* [WHAT YOU ARE ASKED TO DO]: Set down each entry as it stands. Skip the pictures.

* [SOURCE DATA]:

------------------------------------------------

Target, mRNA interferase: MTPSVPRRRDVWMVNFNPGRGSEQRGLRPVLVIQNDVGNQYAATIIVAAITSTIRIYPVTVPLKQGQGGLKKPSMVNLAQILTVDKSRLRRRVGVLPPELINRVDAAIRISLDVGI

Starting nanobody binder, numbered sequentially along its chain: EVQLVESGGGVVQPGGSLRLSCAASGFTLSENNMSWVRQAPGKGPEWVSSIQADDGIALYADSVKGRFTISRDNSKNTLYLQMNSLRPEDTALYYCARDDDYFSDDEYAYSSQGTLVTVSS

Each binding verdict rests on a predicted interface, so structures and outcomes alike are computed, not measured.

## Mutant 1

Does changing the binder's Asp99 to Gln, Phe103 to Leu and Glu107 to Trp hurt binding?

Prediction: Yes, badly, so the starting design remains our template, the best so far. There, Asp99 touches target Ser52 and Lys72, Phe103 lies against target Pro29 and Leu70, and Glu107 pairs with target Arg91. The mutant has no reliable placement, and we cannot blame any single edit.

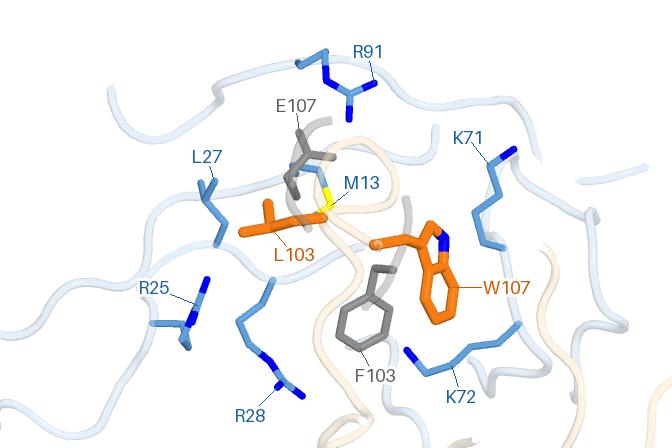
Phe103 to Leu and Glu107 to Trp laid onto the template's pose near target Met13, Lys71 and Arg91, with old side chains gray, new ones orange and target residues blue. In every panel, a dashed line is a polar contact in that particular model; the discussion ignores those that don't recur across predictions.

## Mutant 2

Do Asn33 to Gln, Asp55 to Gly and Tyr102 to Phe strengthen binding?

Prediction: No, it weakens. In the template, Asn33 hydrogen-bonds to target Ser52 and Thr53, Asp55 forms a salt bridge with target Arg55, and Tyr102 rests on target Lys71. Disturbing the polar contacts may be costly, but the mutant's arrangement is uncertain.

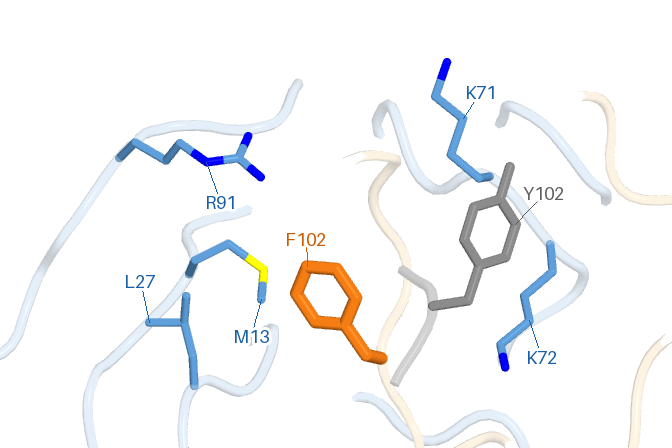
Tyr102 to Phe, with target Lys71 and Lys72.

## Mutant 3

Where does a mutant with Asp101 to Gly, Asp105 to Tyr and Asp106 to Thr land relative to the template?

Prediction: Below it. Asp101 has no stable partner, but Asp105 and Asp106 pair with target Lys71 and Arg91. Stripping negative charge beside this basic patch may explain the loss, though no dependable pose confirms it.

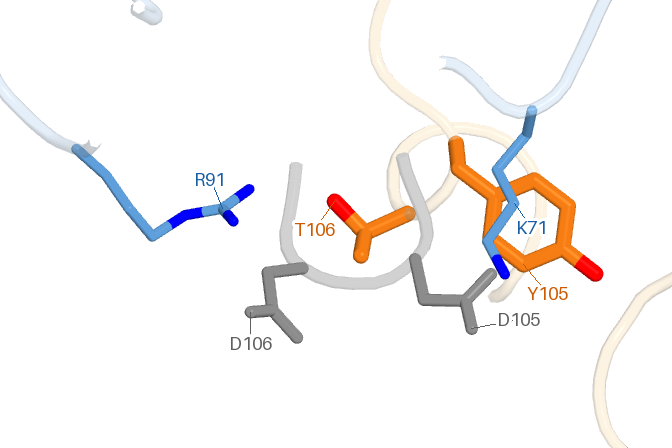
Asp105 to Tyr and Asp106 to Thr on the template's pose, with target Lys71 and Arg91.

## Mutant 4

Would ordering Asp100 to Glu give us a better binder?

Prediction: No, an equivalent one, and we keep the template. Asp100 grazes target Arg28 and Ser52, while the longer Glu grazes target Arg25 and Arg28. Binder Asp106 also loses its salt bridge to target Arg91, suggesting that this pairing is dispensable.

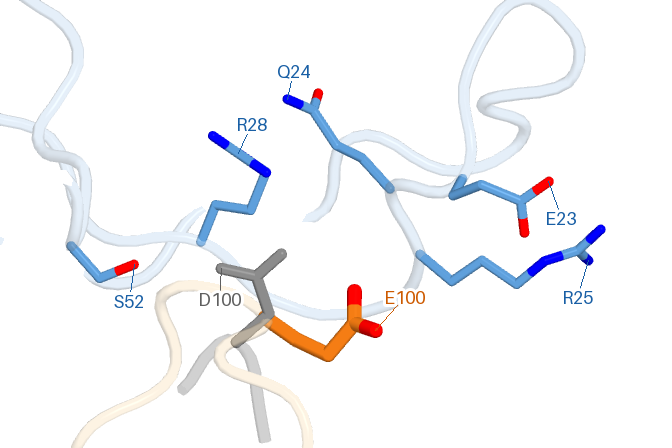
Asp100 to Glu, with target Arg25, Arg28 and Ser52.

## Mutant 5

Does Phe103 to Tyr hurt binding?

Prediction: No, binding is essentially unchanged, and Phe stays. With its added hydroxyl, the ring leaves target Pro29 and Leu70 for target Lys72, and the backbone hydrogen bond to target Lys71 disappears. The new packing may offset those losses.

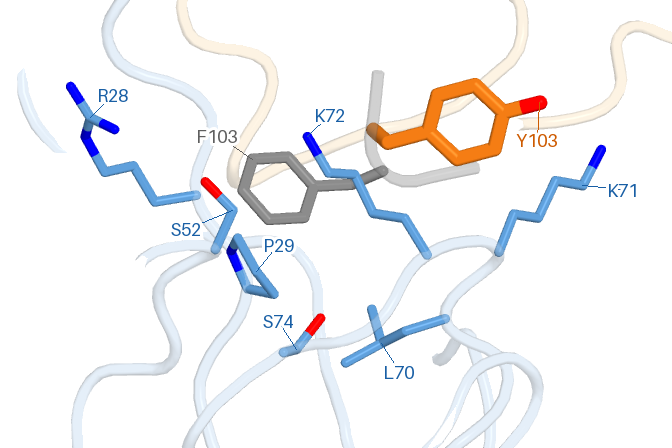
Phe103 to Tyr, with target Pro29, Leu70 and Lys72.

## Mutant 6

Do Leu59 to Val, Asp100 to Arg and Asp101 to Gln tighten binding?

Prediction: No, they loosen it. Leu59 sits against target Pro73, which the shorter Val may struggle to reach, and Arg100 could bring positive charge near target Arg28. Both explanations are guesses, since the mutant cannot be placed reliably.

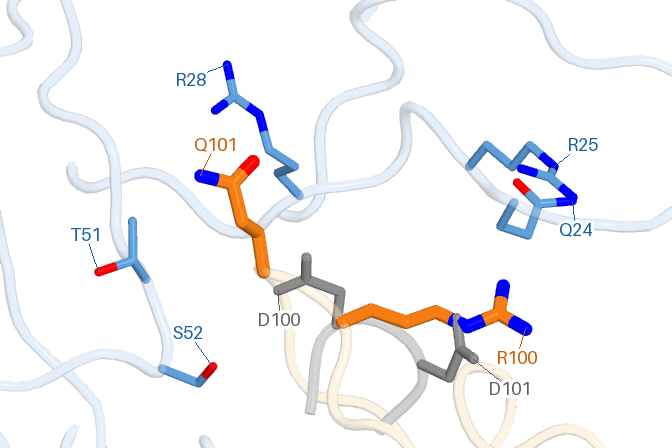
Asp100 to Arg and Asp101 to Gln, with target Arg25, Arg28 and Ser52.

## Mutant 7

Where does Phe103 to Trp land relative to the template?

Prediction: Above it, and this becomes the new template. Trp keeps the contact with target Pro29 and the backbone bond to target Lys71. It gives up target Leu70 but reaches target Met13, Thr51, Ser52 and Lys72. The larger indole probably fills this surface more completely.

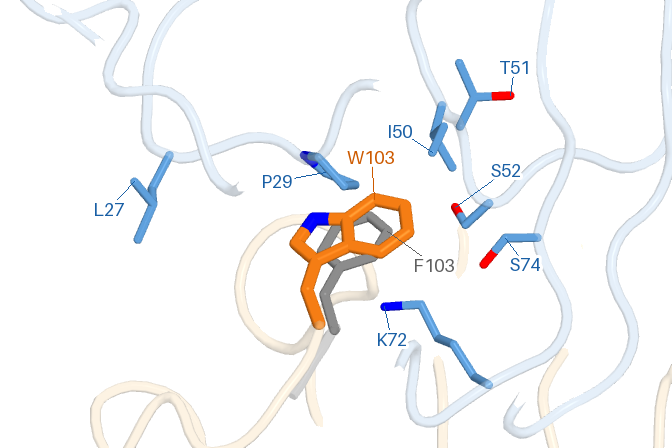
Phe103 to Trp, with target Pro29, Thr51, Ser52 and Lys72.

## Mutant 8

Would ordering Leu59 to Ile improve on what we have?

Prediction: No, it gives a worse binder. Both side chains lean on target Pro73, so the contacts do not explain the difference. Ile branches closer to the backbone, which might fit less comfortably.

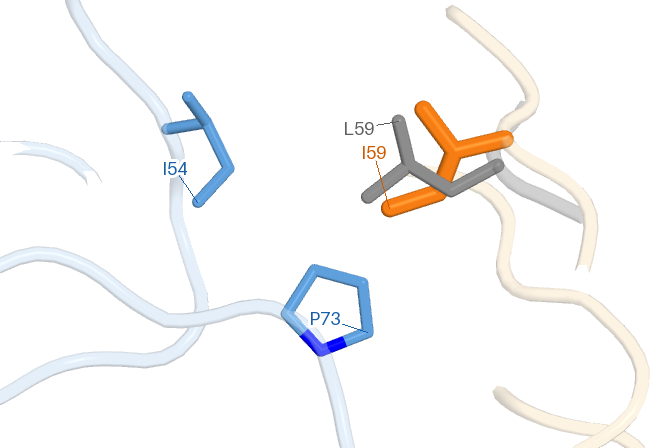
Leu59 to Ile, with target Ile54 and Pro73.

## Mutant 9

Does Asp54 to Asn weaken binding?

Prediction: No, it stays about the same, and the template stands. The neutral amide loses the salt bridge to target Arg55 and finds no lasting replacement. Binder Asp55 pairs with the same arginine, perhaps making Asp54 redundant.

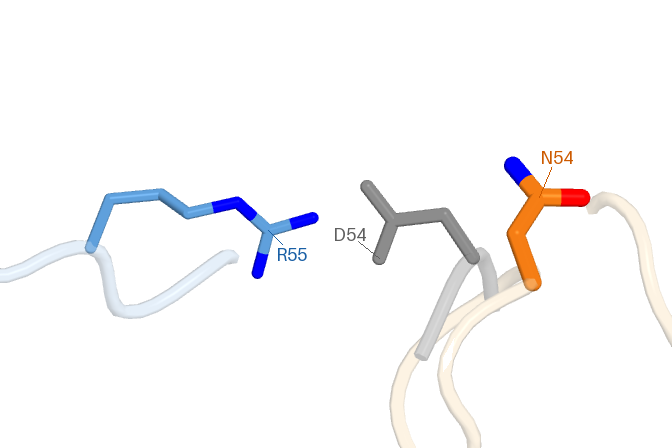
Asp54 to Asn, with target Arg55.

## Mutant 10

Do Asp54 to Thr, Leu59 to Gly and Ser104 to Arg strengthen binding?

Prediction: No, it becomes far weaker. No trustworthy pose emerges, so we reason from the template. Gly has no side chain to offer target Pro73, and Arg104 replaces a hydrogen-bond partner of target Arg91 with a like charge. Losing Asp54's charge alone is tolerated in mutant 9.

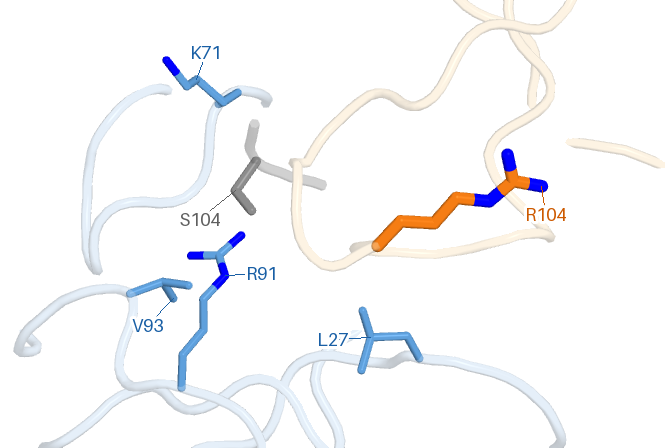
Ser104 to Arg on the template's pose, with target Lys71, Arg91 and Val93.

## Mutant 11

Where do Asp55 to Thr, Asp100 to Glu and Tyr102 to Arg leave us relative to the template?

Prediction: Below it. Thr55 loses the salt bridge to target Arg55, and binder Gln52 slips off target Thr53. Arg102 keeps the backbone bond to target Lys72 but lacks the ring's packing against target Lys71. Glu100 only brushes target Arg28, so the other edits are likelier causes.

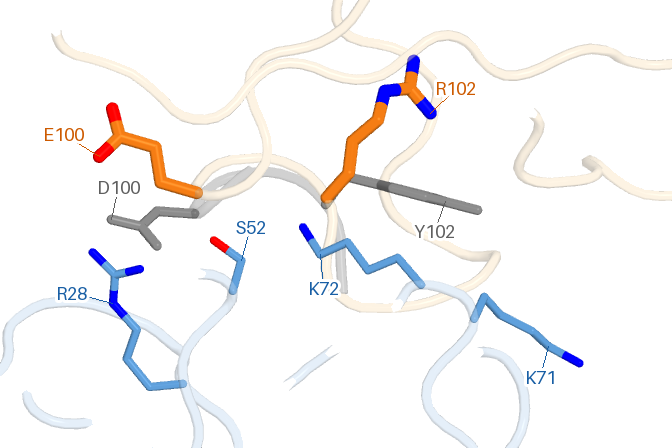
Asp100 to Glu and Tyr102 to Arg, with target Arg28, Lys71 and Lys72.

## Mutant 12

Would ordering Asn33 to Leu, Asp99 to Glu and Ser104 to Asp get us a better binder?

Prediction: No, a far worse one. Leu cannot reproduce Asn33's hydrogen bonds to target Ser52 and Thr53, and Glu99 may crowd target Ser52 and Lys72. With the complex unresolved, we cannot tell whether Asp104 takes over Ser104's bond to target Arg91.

------------------------------------------------

* [ANSWER FOR THE TASK]:
Target, mRNA interferase: MTPSVPRRRDVWMVNFNPGRGSEQRGLRPVLVIQNDVGNQYAATIIVAAITSTIRIYPVTVPLKQGQGGLKKPSMVNLAQILTVDKSRLRRRVGVLPPELINRVDAAIRISLDVGI

Starting nanobody binder, numbered sequentially along its chain: EVQLVESGGGVVQPGGSLRLSCAASGFTLSENNMSWVRQAPGKGPEWVSSIQADDGIALYADSVKGRFTISRDNSKNTLYLQMNSLRPEDTALYYCARDDDYFSDDEYAYSSQGTLVTVSS

Each binding verdict rests on a predicted interface, so structures and outcomes alike are computed, not measured.

## Mutant 1

Does changing the binder's Asp99 to Gln, Phe103 to Leu and Glu107 to Trp hurt binding?

Prediction: Yes, badly, so the starting design remains our template, the best so far. There, Asp99 touches target Ser52 and Lys72, Phe103 lies against target Pro29 and Leu70, and Glu107 pairs with target Arg91. The mutant has no reliable placement, and we cannot blame any single edit.

Phe103 to Leu and Glu107 to Trp laid onto the template's pose near target Met13, Lys71 and Arg91, with old side chains gray, new ones orange and target residues blue. In every panel, a dashed line is a polar contact in that particular model; the discussion ignores those that don't recur across predictions.

## Mutant 2

Do Asn33 to Gln, Asp55 to Gly and Tyr102 to Phe strengthen binding?

Prediction: No, it weakens. In the template, Asn33 hydrogen-bonds to target Ser52 and Thr53, Asp55 forms a salt bridge with target Arg55, and Tyr102 rests on target Lys71. Disturbing the polar contacts may be costly, but the mutant's arrangement is uncertain.

Tyr102 to Phe, with target Lys71 and Lys72.

## Mutant 3

Where does a mutant with Asp101 to Gly, Asp105 to Tyr and Asp106 to Thr land relative to the template?

Prediction: Below it. Asp101 has no stable partner, but Asp105 and Asp106 pair with target Lys71 and Arg91. Stripping negative charge beside this basic patch may explain the loss, though no dependable pose confirms it.

Asp105 to Tyr and Asp106 to Thr on the template's pose, with target Lys71 and Arg91.

## Mutant 4

Would ordering Asp100 to Glu give us a better binder?

Prediction: No, an equivalent one, and we keep the template. Asp100 grazes target Arg28 and Ser52, while the longer Glu grazes target Arg25 and Arg28. Binder Asp106 also loses its salt bridge to target Arg91, suggesting that this pairing is dispensable.

Asp100 to Glu, with target Arg25, Arg28 and Ser52.

## Mutant 5

Does Phe103 to Tyr hurt binding?

Prediction: No, binding is essentially unchanged, and Phe stays. With its added hydroxyl, the ring leaves target Pro29 and Leu70 for target Lys72, and the backbone hydrogen bond to target Lys71 disappears. The new packing may offset those losses.

Phe103 to Tyr, with target Pro29, Leu70 and Lys72.

## Mutant 6

Do Leu59 to Val, Asp100 to Arg and Asp101 to Gln tighten binding?

Prediction: No, they loosen it. Leu59 sits against target Pro73, which the shorter Val may struggle to reach, and Arg100 could bring positive charge near target Arg28. Both explanations are guesses, since the mutant cannot be placed reliably.

Asp100 to Arg and Asp101 to Gln, with target Arg25, Arg28 and Ser52.

## Mutant 7

Where does Phe103 to Trp land relative to the template?

Prediction: Above it, and this becomes the new template. Trp keeps the contact with target Pro29 and the backbone bond to target Lys71. It gives up target Leu70 but reaches target Met13, Thr51, Ser52 and Lys72. The larger indole probably fills this surface more completely.

Phe103 to Trp, with target Pro29, Thr51, Ser52 and Lys72.

## Mutant 8

Would ordering Leu59 to Ile improve on what we have?

Prediction: No, it gives a worse binder. Both side chains lean on target Pro73, so the contacts do not explain the difference. Ile branches closer to the backbone, which might fit less comfortably.

Leu59 to Ile, with target Ile54 and Pro73.

## Mutant 9

Does Asp54 to Asn weaken binding?

Prediction: No, it stays about the same, and the template stands. The neutral amide loses the salt bridge to target Arg55 and finds no lasting replacement. Binder Asp55 pairs with the same arginine, perhaps making Asp54 redundant.

Asp54 to Asn, with target Arg55.

## Mutant 10

Do Asp54 to Thr, Leu59 to Gly and Ser104 to Arg strengthen binding?

Prediction: No, it becomes far weaker. No trustworthy pose emerges, so we reason from the template. Gly has no side chain to offer target Pro73, and Arg104 replaces a hydrogen-bond partner of target Arg91 with a like charge. Losing Asp54's charge alone is tolerated in mutant 9.

Ser104 to Arg on the template's pose, with target Lys71, Arg91 and Val93.

## Mutant 11

Where do Asp55 to Thr, Asp100 to Glu and Tyr102 to Arg leave us relative to the template?

Prediction: Below it. Thr55 loses the salt bridge to target Arg55, and binder Gln52 slips off target Thr53. Arg102 keeps the backbone bond to target Lys72 but lacks the ring's packing against target Lys71. Glu100 only brushes target Arg28, so the other edits are likelier causes.

Asp100 to Glu and Tyr102 to Arg, with target Arg28, Lys71 and Lys72.

## Mutant 12

Would ordering Asn33 to Leu, Asp99 to Glu and Ser104 to Asp get us a better binder?

Prediction: No, a far worse one. Leu cannot reproduce Asn33's hydrogen bonds to target Ser52 and Thr53, and Glu99 may crowd target Ser52 and Lys72. With the complex unresolved, we cannot tell whether Asp104 takes over Ser104's bond to target Arg91.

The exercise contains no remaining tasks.